## ABOUT THIS EXERCISE
Could you please reproduce the entries exactly, leaving out any pictures?

━━ GIVEN ENTRIES ━━

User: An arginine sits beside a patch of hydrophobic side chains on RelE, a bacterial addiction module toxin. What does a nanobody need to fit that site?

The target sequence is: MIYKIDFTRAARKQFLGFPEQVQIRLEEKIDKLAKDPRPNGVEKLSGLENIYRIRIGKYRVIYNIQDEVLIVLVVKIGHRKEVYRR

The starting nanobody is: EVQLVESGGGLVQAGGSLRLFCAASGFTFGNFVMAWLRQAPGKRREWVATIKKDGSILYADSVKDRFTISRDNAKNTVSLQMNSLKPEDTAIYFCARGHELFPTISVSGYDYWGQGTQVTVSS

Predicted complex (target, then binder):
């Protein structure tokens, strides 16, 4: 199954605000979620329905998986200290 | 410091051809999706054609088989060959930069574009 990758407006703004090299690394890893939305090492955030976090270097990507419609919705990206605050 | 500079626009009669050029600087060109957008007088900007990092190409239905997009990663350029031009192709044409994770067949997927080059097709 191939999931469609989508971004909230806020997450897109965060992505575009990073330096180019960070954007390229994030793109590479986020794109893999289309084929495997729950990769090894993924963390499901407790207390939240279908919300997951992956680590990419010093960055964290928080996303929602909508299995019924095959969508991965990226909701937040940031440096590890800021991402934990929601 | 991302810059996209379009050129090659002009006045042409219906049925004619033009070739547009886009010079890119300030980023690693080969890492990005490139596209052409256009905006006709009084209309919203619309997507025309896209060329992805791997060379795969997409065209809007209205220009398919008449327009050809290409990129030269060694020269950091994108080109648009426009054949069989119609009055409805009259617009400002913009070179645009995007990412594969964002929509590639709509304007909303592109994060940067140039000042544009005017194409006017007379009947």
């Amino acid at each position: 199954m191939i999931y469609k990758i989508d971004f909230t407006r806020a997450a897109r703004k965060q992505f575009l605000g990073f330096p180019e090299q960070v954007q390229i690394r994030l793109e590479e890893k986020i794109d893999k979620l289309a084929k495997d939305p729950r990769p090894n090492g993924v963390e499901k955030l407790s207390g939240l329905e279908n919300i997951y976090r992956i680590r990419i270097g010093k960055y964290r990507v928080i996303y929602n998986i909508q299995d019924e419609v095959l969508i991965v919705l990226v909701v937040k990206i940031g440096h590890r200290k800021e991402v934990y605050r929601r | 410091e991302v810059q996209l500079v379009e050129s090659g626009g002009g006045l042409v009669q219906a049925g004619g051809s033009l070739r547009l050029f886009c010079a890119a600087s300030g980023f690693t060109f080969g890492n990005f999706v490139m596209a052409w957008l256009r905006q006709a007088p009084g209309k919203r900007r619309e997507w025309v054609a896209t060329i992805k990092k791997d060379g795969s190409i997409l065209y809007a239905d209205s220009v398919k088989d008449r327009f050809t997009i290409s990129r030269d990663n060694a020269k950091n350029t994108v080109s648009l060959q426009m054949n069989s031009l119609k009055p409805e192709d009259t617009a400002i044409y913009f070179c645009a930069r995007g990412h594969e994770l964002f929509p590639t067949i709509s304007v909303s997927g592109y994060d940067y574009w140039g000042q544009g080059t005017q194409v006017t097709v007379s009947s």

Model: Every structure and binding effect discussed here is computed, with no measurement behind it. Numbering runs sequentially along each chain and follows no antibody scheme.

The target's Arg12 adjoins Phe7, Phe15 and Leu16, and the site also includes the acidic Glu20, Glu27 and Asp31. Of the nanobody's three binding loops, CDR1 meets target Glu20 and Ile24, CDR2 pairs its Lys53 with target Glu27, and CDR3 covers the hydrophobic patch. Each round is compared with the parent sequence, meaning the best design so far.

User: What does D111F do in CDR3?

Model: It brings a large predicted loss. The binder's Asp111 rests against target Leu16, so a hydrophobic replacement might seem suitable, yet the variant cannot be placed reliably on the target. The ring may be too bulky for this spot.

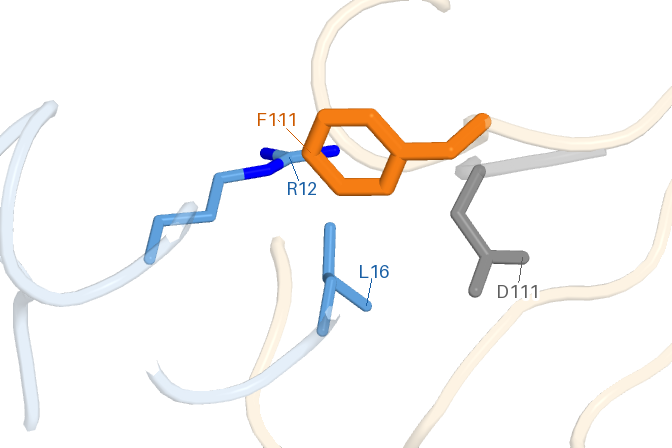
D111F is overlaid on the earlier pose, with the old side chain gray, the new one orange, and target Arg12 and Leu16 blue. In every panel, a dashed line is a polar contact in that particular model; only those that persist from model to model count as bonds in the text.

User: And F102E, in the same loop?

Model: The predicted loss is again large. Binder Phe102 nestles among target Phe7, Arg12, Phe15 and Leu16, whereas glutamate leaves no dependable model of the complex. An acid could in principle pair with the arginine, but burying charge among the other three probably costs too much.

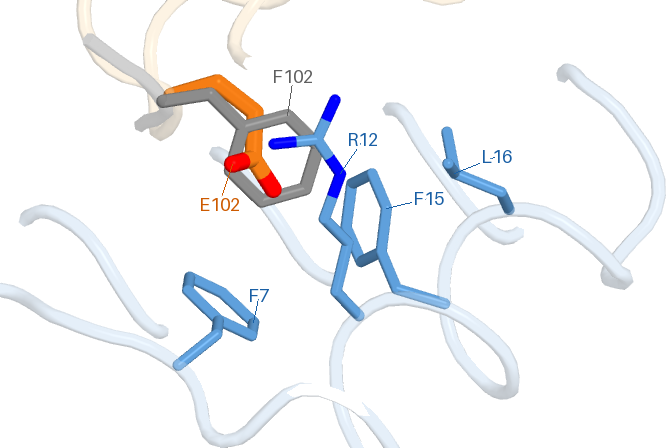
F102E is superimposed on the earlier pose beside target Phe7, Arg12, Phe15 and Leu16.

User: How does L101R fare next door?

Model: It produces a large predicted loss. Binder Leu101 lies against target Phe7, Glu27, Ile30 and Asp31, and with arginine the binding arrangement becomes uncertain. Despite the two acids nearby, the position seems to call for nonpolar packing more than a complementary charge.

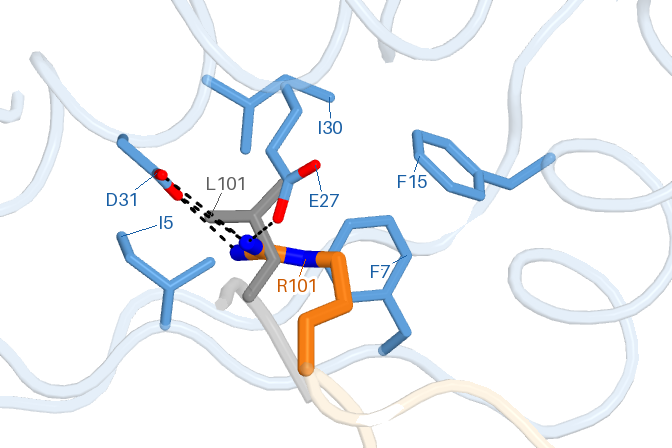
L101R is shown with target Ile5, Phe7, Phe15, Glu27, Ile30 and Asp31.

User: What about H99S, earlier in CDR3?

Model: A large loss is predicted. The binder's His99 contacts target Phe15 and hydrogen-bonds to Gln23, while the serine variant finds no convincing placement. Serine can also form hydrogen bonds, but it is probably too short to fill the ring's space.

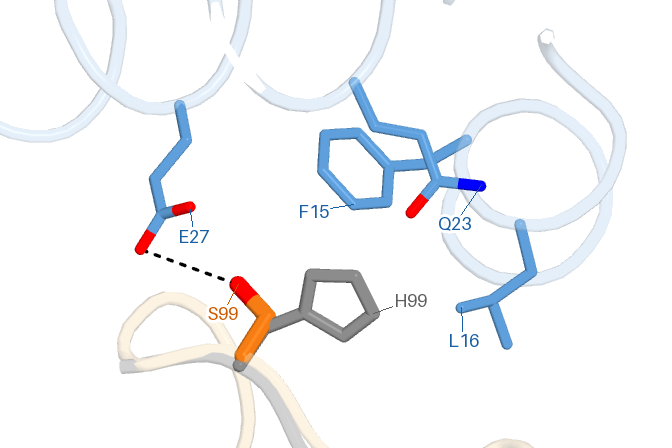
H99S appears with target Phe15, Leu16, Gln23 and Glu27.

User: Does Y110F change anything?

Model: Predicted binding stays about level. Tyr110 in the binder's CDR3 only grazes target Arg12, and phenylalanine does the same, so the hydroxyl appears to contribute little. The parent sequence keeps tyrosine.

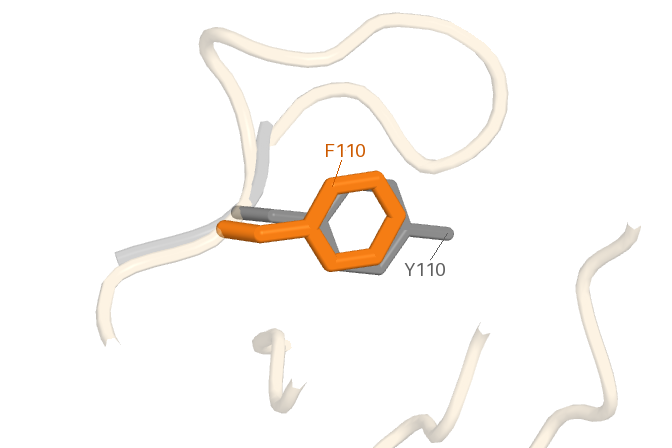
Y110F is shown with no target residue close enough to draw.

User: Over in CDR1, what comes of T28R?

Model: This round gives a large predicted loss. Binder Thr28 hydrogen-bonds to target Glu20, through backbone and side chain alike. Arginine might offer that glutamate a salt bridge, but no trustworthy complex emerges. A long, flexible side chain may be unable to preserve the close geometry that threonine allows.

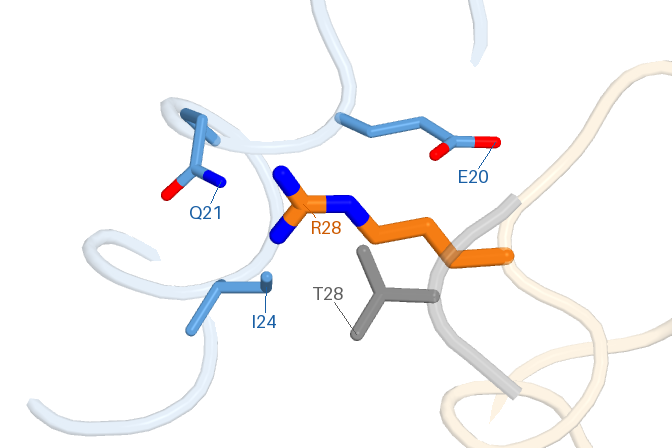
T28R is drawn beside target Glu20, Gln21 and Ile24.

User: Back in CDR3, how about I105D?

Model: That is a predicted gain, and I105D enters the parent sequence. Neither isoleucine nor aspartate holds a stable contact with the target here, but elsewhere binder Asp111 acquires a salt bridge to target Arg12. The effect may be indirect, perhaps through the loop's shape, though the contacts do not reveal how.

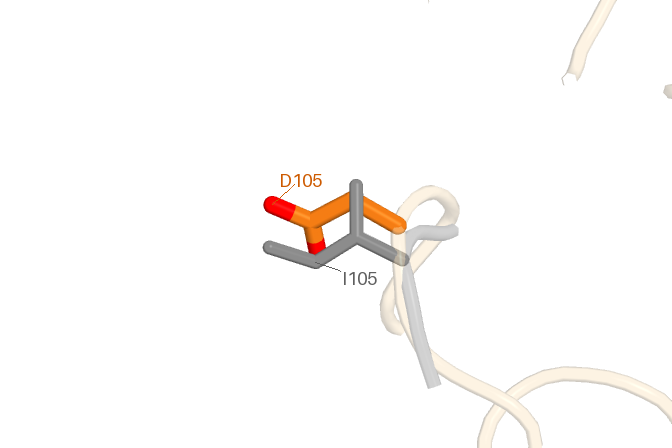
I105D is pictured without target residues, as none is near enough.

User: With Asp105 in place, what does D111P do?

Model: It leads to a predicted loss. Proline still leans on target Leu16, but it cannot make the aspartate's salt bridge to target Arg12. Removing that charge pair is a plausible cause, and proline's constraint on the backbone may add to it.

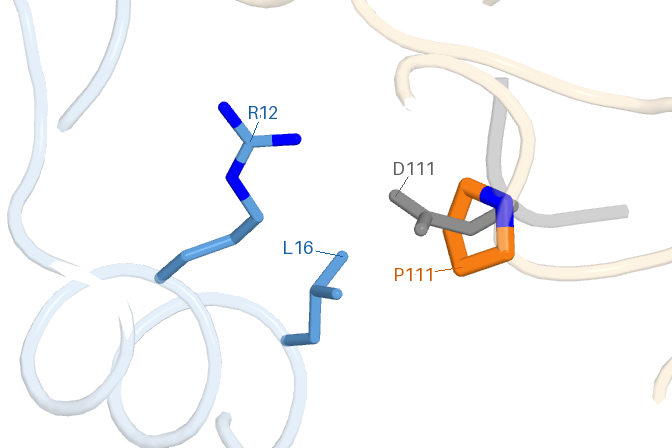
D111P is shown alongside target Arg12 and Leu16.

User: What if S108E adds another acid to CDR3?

━━━

## SOLUTION FOR THIS EXERCISE
User: An arginine sits beside a patch of hydrophobic side chains on RelE, a bacterial addiction module toxin. What does a nanobody need to fit that site?

The target sequence is: MIYKIDFTRAARKQFLGFPEQVQIRLEEKIDKLAKDPRPNGVEKLSGLENIYRIRIGKYRVIYNIQDEVLIVLVVKIGHRKEVYRR

The starting nanobody is: EVQLVESGGGLVQAGGSLRLFCAASGFTFGNFVMAWLRQAPGKRREWVATIKKDGSILYADSVKDRFTISRDNAKNTVSLQMNSLKPEDTAIYFCARGHELFPTISVSGYDYWGQGTQVTVSS

Predicted complex (target, then binder):
């Protein structure tokens, strides 16, 4: 199954605000979620329905998986200290 | 410091051809999706054609088989060959930069574009 990758407006703004090299690394890893939305090492955030976090270097990507419609919705990206605050 | 500079626009009669050029600087060109957008007088900007990092190409239905997009990663350029031009192709044409994770067949997927080059097709 191939999931469609989508971004909230806020997450897109965060992505575009990073330096180019960070954007390229994030793109590479986020794109893999289309084929495997729950990769090894993924963390499901407790207390939240279908919300997951992956680590990419010093960055964290928080996303929602909508299995019924095959969508991965990226909701937040940031440096590890800021991402934990929601 | 991302810059996209379009050129090659002009006045042409219906049925004619033009070739547009886009010079890119300030980023690693080969890492990005490139596209052409256009905006006709009084209309919203619309997507025309896209060329992805791997060379795969997409065209809007209205220009398919008449327009050809290409990129030269060694020269950091994108080109648009426009054949069989119609009055409805009259617009400002913009070179645009995007990412594969964002929509590639709509304007909303592109994060940067140039000042544009005017194409006017007379009947």
């Amino acid at each position: 199954m191939i999931y469609k990758i989508d971004f909230t407006r806020a997450a897109r703004k965060q992505f575009l605000g990073f330096p180019e090299q960070v954007q390229i690394r994030l793109e590479e890893k986020i794109d893999k979620l289309a084929k495997d939305p729950r990769p090894n090492g993924v963390e499901k955030l407790s207390g939240l329905e279908n919300i997951y976090r992956i680590r990419i270097g010093k960055y964290r990507v928080i996303y929602n998986i909508q299995d019924e419609v095959l969508i991965v919705l990226v909701v937040k990206i940031g440096h590890r200290k800021e991402v934990y605050r929601r | 410091e991302v810059q996209l500079v379009e050129s090659g626009g002009g006045l042409v009669q219906a049925g004619g051809s033009l070739r547009l050029f886009c010079a890119a600087s300030g980023f690693t060109f080969g890492n990005f999706v490139m596209a052409w957008l256009r905006q006709a007088p009084g209309k919203r900007r619309e997507w025309v054609a896209t060329i992805k990092k791997d060379g795969s190409i997409l065209y809007a239905d209205s220009v398919k088989d008449r327009f050809t997009i290409s990129r030269d990663n060694a020269k950091n350029t994108v080109s648009l060959q426009m054949n069989s031009l119609k009055p409805e192709d009259t617009a400002i044409y913009f070179c645009a930069r995007g990412h594969e994770l964002f929509p590639t067949i709509s304007v909303s997927g592109y994060d940067y574009w140039g000042q544009g080059t005017q194409v006017t097709v007379s009947s």

Model: Every structure and binding effect discussed here is computed, with no measurement behind it. Numbering runs sequentially along each chain and follows no antibody scheme.

The target's Arg12 adjoins Phe7, Phe15 and Leu16, and the site also includes the acidic Glu20, Glu27 and Asp31. Of the nanobody's three binding loops, CDR1 meets target Glu20 and Ile24, CDR2 pairs its Lys53 with target Glu27, and CDR3 covers the hydrophobic patch. Each round is compared with the parent sequence, meaning the best design so far.

User: What does D111F do in CDR3?

Model: It brings a large predicted loss. The binder's Asp111 rests against target Leu16, so a hydrophobic replacement might seem suitable, yet the variant cannot be placed reliably on the target. The ring may be too bulky for this spot.

D111F is overlaid on the earlier pose, with the old side chain gray, the new one orange, and target Arg12 and Leu16 blue. In every panel, a dashed line is a polar contact in that particular model; only those that persist from model to model count as bonds in the text.

User: And F102E, in the same loop?

Model: The predicted loss is again large. Binder Phe102 nestles among target Phe7, Arg12, Phe15 and Leu16, whereas glutamate leaves no dependable model of the complex. An acid could in principle pair with the arginine, but burying charge among the other three probably costs too much.

F102E is superimposed on the earlier pose beside target Phe7, Arg12, Phe15 and Leu16.

User: How does L101R fare next door?

Model: It produces a large predicted loss. Binder Leu101 lies against target Phe7, Glu27, Ile30 and Asp31, and with arginine the binding arrangement becomes uncertain. Despite the two acids nearby, the position seems to call for nonpolar packing more than a complementary charge.

L101R is shown with target Ile5, Phe7, Phe15, Glu27, Ile30 and Asp31.

User: What about H99S, earlier in CDR3?

Model: A large loss is predicted. The binder's His99 contacts target Phe15 and hydrogen-bonds to Gln23, while the serine variant finds no convincing placement. Serine can also form hydrogen bonds, but it is probably too short to fill the ring's space.

H99S appears with target Phe15, Leu16, Gln23 and Glu27.

User: Does Y110F change anything?

Model: Predicted binding stays about level. Tyr110 in the binder's CDR3 only grazes target Arg12, and phenylalanine does the same, so the hydroxyl appears to contribute little. The parent sequence keeps tyrosine.

Y110F is shown with no target residue close enough to draw.

User: Over in CDR1, what comes of T28R?

Model: This round gives a large predicted loss. Binder Thr28 hydrogen-bonds to target Glu20, through backbone and side chain alike. Arginine might offer that glutamate a salt bridge, but no trustworthy complex emerges. A long, flexible side chain may be unable to preserve the close geometry that threonine allows.

T28R is drawn beside target Glu20, Gln21 and Ile24.

User: Back in CDR3, how about I105D?

Model: That is a predicted gain, and I105D enters the parent sequence. Neither isoleucine nor aspartate holds a stable contact with the target here, but elsewhere binder Asp111 acquires a salt bridge to target Arg12. The effect may be indirect, perhaps through the loop's shape, though the contacts do not reveal how.

I105D is pictured without target residues, as none is near enough.

User: With Asp105 in place, what does D111P do?

Model: It leads to a predicted loss. Proline still leans on target Leu16, but it cannot make the aspartate's salt bridge to target Arg12. Removing that charge pair is a plausible cause, and proline's constraint on the backbone may add to it.

D111P is shown alongside target Arg12 and Leu16.

User: What if S108E adds another acid to CDR3?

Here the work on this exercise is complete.